Try it — From the listing below, copy each line where "against" occurs.

○ ○ ○ ○ ○

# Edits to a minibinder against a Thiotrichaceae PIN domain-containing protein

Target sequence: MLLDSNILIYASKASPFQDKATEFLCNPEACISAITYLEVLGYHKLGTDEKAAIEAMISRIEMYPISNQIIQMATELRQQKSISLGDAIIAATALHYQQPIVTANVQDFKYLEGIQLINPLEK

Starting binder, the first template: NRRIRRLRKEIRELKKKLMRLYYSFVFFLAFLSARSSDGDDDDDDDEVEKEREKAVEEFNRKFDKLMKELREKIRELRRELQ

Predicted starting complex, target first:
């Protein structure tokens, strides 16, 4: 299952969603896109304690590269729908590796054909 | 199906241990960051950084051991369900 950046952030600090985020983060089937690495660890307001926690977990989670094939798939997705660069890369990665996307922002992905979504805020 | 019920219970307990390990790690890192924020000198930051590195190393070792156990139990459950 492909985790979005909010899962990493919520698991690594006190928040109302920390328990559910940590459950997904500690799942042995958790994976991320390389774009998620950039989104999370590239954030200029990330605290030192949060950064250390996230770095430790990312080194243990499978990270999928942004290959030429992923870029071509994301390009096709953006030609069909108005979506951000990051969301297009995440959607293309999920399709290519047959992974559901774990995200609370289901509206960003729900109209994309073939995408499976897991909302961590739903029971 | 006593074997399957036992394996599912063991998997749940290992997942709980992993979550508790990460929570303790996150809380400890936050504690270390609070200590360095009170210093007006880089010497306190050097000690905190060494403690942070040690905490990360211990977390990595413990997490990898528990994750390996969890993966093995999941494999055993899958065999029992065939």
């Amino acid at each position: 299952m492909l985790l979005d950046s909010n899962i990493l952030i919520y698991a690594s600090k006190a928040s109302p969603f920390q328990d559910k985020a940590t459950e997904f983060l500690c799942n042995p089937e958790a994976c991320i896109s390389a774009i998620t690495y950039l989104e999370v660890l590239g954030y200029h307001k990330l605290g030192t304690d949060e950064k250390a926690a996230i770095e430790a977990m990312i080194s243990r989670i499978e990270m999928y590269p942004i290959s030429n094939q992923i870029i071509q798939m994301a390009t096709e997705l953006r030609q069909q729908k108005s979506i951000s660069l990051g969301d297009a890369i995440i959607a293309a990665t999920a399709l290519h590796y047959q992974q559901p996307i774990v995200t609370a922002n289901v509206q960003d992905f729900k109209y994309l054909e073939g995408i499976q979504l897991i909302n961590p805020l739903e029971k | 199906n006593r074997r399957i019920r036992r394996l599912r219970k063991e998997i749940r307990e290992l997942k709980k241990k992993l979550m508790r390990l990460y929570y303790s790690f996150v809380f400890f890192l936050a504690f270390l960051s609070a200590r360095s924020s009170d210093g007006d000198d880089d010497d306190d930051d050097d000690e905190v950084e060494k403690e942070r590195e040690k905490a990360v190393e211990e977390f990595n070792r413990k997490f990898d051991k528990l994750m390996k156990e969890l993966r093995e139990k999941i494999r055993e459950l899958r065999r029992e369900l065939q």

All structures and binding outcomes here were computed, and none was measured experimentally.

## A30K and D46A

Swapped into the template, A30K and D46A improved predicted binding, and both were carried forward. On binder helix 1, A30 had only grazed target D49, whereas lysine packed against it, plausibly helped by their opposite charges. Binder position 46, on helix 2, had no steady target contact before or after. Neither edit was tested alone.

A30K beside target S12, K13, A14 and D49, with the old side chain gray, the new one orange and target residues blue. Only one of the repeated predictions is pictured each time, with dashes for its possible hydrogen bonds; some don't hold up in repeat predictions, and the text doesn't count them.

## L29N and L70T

○ ○ ○ ○ ○

Task response —
# Edits to a minibinder against a Thiotrichaceae PIN domain-containing protein
Swapped into the template, A30K and D46A improved predicted binding, and both were carried forward. On binder helix 1, A30 had only grazed target D49, whereas lysine packed against it, plausibly helped by their opposite charges. Binder position 46, on helix 2, had no steady target contact before or after. Neither edit was tested alone.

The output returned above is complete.